I was a convert to Christianity as a young adult. So at the beginning the whole of the church was a problem for me. There were a number of things concerning the church I found repulsive then, and I still find repulsive. These included a certain caricature of humility, lies which are wrapped up in a pious vocabulary, a smell of decay, of life that has not been lived, of risks which were not taken, of projecting one’s responsibility onto God, of a ban on one’s creativity, a reduction of life to its ritual celebration, clericalism and authoritarianism, ambition disguised as a desire to serve, pomposity—or from the other end, glorification of misery. But, after my conversion to Christianity, the first important recognition was that the church is more than that, even if it is also that. The shift from NO towards the church into a qualified YES developed through various stages.

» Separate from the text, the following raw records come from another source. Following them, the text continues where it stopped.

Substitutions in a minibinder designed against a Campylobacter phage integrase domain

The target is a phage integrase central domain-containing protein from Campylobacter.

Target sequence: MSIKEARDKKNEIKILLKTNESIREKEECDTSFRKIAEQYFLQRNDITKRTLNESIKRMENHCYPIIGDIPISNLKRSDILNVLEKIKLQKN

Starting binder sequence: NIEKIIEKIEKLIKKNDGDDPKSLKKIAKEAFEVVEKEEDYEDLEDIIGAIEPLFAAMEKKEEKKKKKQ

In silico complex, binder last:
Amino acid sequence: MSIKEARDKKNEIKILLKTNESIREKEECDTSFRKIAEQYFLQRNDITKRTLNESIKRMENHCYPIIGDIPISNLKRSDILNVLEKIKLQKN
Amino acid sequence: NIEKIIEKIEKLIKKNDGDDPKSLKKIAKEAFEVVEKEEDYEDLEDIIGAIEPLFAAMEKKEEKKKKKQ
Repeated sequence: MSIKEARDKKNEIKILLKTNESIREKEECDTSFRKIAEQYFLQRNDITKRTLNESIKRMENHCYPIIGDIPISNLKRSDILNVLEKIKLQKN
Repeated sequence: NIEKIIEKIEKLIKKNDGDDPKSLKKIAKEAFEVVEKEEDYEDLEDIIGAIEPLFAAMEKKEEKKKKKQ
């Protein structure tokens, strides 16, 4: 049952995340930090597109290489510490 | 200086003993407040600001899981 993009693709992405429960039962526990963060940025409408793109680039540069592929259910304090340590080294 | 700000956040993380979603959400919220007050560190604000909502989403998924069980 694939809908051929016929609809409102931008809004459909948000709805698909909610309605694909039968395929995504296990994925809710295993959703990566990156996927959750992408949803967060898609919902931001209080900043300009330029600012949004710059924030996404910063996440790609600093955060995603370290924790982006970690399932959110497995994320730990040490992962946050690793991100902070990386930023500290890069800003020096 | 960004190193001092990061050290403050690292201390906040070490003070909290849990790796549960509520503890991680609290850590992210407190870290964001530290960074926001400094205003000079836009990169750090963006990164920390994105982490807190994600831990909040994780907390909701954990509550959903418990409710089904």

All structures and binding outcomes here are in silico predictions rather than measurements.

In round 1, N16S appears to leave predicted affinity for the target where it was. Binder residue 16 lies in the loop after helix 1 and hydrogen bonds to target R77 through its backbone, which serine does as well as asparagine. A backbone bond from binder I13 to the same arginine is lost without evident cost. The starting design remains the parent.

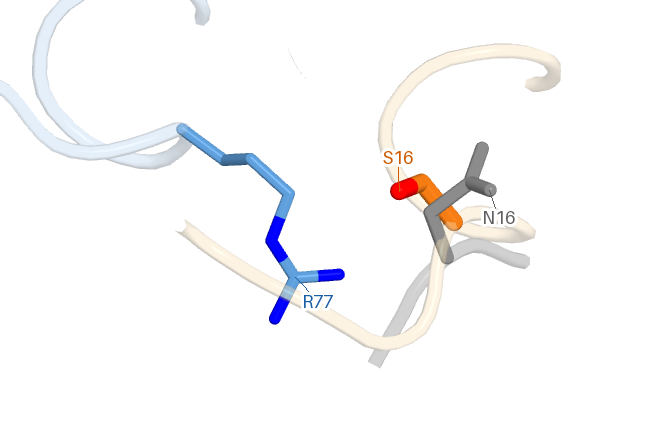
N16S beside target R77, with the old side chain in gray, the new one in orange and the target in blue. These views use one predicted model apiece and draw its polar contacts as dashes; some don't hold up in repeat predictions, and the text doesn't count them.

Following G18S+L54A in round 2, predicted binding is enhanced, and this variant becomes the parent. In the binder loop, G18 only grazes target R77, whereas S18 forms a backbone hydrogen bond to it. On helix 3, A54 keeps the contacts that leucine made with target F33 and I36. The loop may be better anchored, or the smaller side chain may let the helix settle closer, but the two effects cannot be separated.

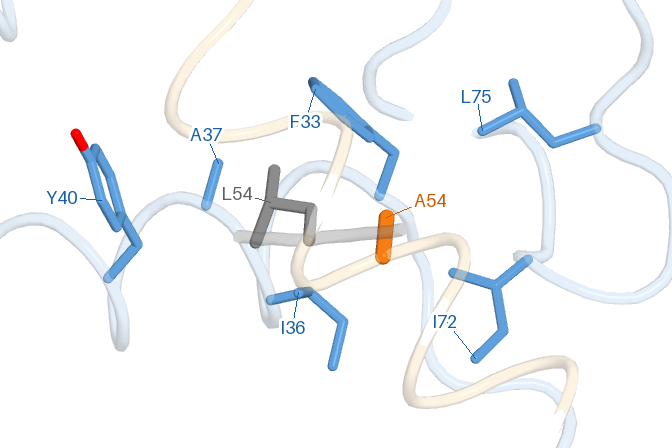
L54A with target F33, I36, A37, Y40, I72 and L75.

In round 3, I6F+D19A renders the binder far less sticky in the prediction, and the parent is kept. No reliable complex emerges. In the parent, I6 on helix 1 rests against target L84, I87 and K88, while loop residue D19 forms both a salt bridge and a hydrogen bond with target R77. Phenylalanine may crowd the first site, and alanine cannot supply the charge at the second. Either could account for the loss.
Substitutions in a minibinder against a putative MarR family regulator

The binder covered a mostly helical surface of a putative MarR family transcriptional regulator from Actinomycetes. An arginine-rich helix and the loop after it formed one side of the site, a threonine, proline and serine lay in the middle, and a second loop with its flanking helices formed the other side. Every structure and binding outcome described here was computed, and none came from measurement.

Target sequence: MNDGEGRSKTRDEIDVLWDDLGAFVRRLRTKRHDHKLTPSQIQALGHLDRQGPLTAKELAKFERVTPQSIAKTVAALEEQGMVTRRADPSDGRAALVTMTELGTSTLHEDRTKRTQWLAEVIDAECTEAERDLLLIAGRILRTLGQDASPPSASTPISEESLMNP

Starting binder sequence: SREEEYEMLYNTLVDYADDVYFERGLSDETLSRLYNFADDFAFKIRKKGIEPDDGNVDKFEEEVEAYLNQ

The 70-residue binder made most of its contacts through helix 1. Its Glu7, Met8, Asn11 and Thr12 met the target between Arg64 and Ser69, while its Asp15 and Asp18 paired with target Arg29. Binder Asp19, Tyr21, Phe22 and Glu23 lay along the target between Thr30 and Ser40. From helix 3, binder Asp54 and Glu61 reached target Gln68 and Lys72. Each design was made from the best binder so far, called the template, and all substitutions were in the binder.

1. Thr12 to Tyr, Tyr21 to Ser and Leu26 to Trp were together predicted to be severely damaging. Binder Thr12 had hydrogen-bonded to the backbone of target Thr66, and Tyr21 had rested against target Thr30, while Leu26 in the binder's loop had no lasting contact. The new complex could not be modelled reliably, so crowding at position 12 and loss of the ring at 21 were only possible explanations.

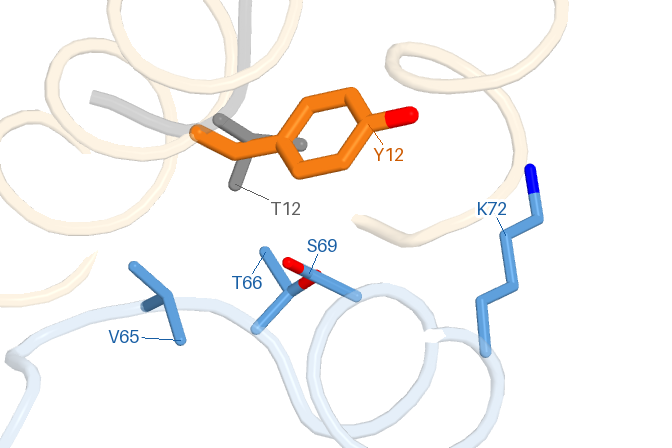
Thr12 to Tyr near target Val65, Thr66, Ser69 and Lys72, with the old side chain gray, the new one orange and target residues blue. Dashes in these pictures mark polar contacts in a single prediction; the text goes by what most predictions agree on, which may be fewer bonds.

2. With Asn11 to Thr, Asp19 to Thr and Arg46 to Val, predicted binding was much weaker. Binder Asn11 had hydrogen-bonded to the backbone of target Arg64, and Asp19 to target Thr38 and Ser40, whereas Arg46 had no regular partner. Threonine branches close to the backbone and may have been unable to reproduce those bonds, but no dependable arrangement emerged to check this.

Borrowing terminology from Paul Ricœur (1913–2005),3 I will speak about the journey through the three stages: the “first naivety”, the pre-critical stage, which is dominated by the immediacy of belief, in this case, in the church as principally one, holy, universal (catholic) and apostolic community rooted in Christ and nourished by the life of the Spirit, and is accompanied by what is perceived by the unexperienced as a perfect recognition of where such a church is to be found. Then I will move to the “loss of naivety”, the breaking and disorienting stage, where, with the difficult spiritual and ecclesial experiences the time of reason comes back, the impact of the divisions of the church finally hits home, and various non-recognitions have to be encountered, existentially, theologically, spiritually. The third stage, called by Ricœur the “second naivety”, is a post-critical equivalent of the pre-critical immediacy of meaning. I will dedicate most of the time to this stage, unfinished as it is. Applying Ricœur’s insights, which I have been using for a long time,4 and still find helpful, to the ecclesial reading of the shifts from non-recognition to recognition, I will first look at the post-critical return of the church as one, universal, holy and apostolic community; then at genuine ecumenical relations as a case against supra-ecclesiality; at the challenge of multiple belonging; and finally, in the conclusion, I will comment on the nature of the connection between non-possession and hospitality at the heart of Christ-rooted, Spirited ecclesiality, out of which an ongoing recognition of others grows.